In addition, on August
9, 2020, the Company entered into a financing agreement pursuant to which the Company issued $35.0 million in aggregate principal
amount of Senior Secured Convertible Notes due in October 2024 (the “2024 Notes”), to Ascensia’s parent company,
PHC Holdings Corporation (“PHC”). The Company also issued 2,941,176 shares of common stock to PHC as a financing fee,
which had a value of $1.4 million based on the closing price on August 9, 2020. The Company also has the option to sell and issue
PHC up to $15.0 million of convertible preferred stock on or before December 31, 2022, contingent upon receipt of any stockholder
approval required by the listing rules of the NYSE American and obtaining approval for the 180-day Eversense product for marketing
in the United States before such date.
In consideration of Mr. Schumm’s relationship with Ascensia,
he will not receive compensation in his capacity as director of the Company.
Anthony
Raab, age 40, is a co-founder of Masters Special Situations, LLC (“Masters”), and has served as a
Senior Analyst at Masters Capital Management since 2015. He received his B.A. in economics with a certificate in markets and management
from Duke University in 2003.
As more fully described in the Company’s 8-K filed with
the SEC on August 10, 2020, on August 9, 2020, the Company entered into a Stock Purchase
Agreement with Masters.
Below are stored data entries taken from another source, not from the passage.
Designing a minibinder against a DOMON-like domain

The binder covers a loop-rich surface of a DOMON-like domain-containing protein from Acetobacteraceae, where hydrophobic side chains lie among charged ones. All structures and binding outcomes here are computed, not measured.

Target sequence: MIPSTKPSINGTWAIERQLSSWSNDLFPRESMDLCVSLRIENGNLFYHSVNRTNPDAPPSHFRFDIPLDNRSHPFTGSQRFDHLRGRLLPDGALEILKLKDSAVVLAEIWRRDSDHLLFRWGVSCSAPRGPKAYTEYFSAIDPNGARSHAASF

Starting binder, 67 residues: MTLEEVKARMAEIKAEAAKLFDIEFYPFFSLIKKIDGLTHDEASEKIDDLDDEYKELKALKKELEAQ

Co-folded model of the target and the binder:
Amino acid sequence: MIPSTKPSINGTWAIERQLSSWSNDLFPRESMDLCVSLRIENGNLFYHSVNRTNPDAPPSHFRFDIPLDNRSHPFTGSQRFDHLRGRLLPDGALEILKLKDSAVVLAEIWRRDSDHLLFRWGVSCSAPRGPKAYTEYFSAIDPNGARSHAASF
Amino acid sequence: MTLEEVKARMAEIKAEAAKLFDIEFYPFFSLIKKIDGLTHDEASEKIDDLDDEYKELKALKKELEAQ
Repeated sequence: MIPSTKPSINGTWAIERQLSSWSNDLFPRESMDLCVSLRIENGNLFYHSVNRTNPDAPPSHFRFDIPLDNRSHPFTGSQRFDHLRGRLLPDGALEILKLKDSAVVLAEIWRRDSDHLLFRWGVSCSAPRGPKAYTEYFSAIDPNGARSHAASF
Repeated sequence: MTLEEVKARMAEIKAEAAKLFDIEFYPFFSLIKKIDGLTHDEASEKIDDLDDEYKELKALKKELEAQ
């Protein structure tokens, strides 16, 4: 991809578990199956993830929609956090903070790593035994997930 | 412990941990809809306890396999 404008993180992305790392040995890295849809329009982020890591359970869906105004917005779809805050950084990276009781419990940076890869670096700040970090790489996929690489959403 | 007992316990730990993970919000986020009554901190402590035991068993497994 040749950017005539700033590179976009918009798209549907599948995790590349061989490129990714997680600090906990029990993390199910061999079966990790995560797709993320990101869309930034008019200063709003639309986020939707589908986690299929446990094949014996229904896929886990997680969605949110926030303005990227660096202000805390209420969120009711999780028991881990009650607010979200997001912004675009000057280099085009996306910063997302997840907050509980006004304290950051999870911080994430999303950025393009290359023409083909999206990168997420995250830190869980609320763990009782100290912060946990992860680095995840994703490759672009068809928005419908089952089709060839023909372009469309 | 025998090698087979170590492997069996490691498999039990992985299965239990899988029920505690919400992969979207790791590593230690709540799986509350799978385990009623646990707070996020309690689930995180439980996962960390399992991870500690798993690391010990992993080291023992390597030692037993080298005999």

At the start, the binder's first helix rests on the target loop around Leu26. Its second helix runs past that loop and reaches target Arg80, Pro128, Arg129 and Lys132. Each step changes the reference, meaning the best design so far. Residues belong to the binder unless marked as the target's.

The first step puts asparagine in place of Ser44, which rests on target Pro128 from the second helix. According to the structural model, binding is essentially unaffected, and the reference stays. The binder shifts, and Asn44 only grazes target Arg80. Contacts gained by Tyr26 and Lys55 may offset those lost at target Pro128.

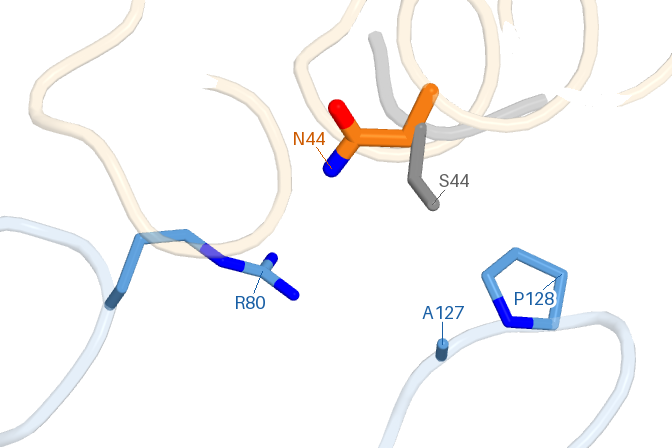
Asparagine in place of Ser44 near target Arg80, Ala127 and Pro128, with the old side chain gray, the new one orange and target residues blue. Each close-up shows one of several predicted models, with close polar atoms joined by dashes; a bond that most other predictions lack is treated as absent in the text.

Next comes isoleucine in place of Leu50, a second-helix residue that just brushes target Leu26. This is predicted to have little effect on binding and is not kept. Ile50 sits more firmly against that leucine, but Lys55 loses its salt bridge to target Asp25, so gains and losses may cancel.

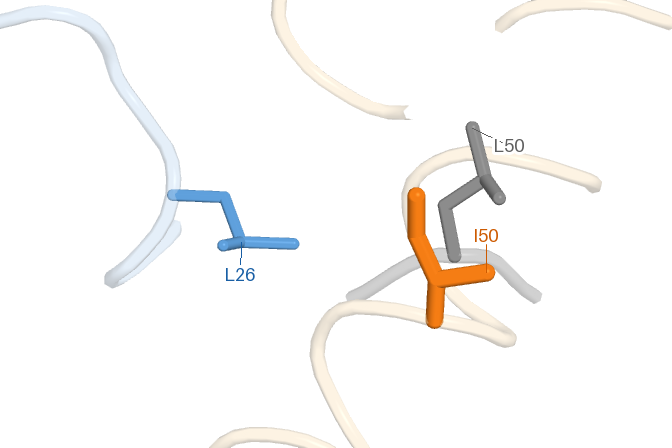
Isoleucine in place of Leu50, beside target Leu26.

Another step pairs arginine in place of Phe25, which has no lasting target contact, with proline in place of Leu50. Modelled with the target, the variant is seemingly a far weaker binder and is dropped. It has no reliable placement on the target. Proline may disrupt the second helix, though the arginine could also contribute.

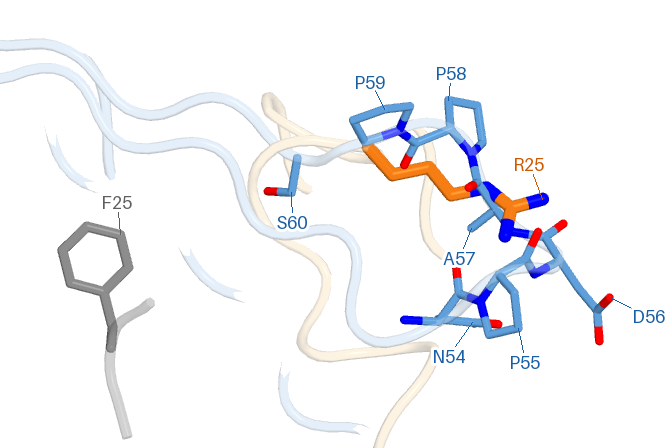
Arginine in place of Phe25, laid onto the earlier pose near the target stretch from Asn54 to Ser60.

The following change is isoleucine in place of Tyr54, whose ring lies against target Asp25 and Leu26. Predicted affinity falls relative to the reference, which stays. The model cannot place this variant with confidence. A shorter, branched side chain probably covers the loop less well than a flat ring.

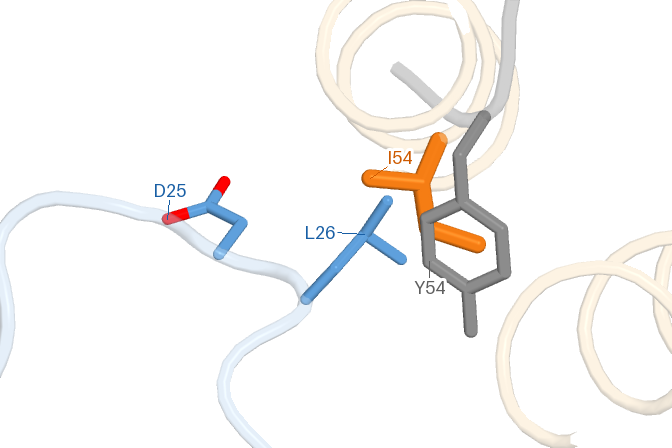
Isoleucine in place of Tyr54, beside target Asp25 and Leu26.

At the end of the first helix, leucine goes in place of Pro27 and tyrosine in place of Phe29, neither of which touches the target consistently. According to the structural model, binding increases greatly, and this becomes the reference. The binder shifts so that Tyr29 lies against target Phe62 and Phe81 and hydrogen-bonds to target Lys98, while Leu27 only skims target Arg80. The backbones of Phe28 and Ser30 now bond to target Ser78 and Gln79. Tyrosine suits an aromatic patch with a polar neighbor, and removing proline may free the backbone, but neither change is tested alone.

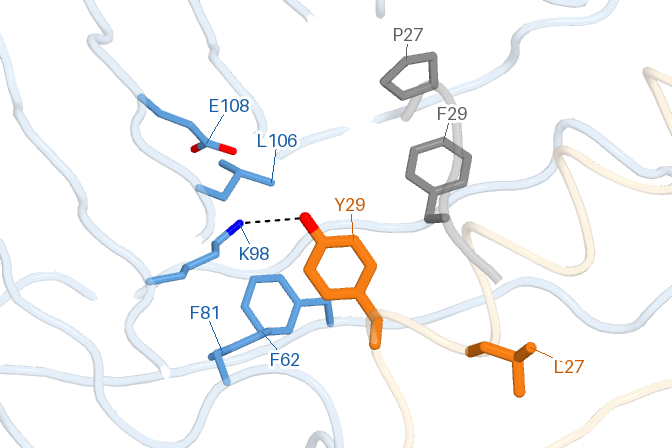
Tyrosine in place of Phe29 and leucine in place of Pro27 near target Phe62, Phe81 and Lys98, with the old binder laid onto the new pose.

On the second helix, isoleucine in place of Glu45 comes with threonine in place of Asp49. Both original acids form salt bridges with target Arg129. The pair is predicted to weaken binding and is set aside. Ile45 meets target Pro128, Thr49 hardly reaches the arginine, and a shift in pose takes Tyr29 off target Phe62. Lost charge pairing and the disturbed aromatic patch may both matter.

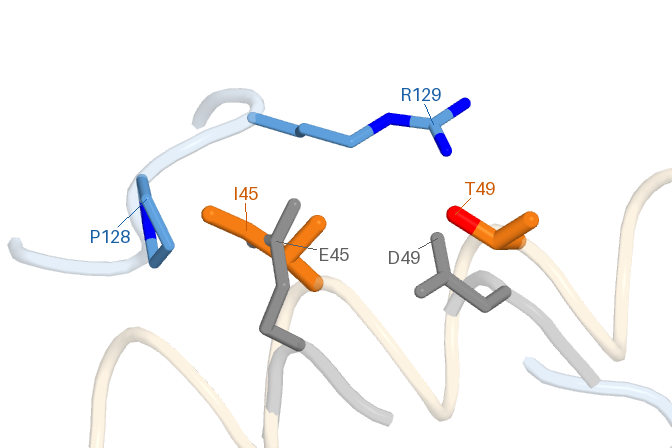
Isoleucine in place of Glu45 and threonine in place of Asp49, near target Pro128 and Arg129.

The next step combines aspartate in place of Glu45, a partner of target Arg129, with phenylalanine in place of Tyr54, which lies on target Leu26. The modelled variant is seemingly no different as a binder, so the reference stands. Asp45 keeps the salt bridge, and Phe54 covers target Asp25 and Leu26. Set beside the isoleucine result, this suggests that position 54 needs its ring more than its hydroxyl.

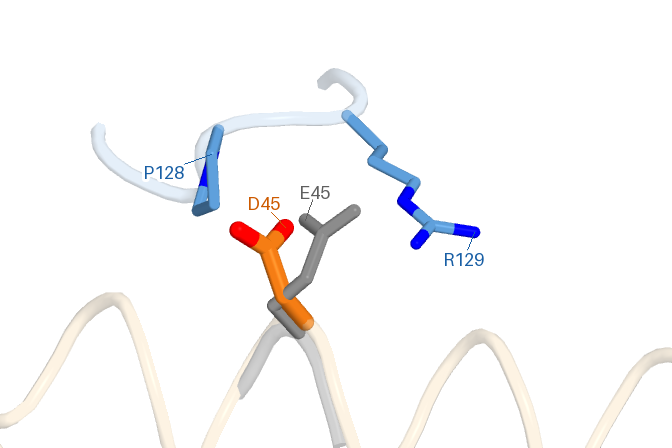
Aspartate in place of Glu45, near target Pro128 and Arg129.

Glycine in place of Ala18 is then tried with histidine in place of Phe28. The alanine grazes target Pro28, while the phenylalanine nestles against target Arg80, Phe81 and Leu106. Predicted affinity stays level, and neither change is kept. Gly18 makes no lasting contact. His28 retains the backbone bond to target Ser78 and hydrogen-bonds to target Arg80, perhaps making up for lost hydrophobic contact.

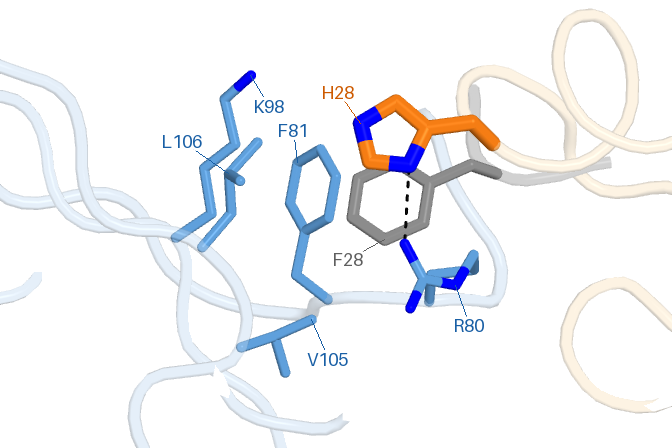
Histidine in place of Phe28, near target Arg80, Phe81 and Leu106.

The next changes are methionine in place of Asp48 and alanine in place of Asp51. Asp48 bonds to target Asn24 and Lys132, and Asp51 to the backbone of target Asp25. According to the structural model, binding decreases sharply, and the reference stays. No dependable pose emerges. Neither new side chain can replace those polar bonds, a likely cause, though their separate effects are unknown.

Pursuant to the Stock Purchase Agreement, the Company issued and sold to Masters 3,000 shares of Series
A Preferred Stock, at a price of $1,000.00 per share in an initial closing. In addition, Masters or their assignees have the option
to purchase up to an additional 27,000 shares of Series A Preferred Stock at a price of $1,000.00 per share in a subsequent closing,
subject to the terms and conditions of the Stock Purchase Agreement, upon the later to occur of 90 days following the initial closing
or the date 10 days after the Company receives stockholder approval to increase its authorized common stock by an amount sufficient
to permit conversions of the Series A Preferred Stock, but in any event no later than 150 days after the initial closing, and subject
to specified conditions.
In addition, on September 26, 2020, the Company entered into
a consulting agreement with Masters, pursuant to which Masters has agreed to provide consulting and advisory services to the Company
in exchange for a consulting fee of $150,000 per year (the “Consulting Agreement”). The Consulting Agreement has an
initial term through September 26, 2022.
On October 1, 2020, Mr. Raab was granted a restricted stock
unit for 273,077 shares of the Company’s common stock, which will vest in full on October 1, 2021, subject to Mr. Raab’s
continuous service through such date. In addition, Mr. Raab will be eligible for an annual retainer of $37,500 for his service
as director pursuant to the Company’s non-employee director compensation policy.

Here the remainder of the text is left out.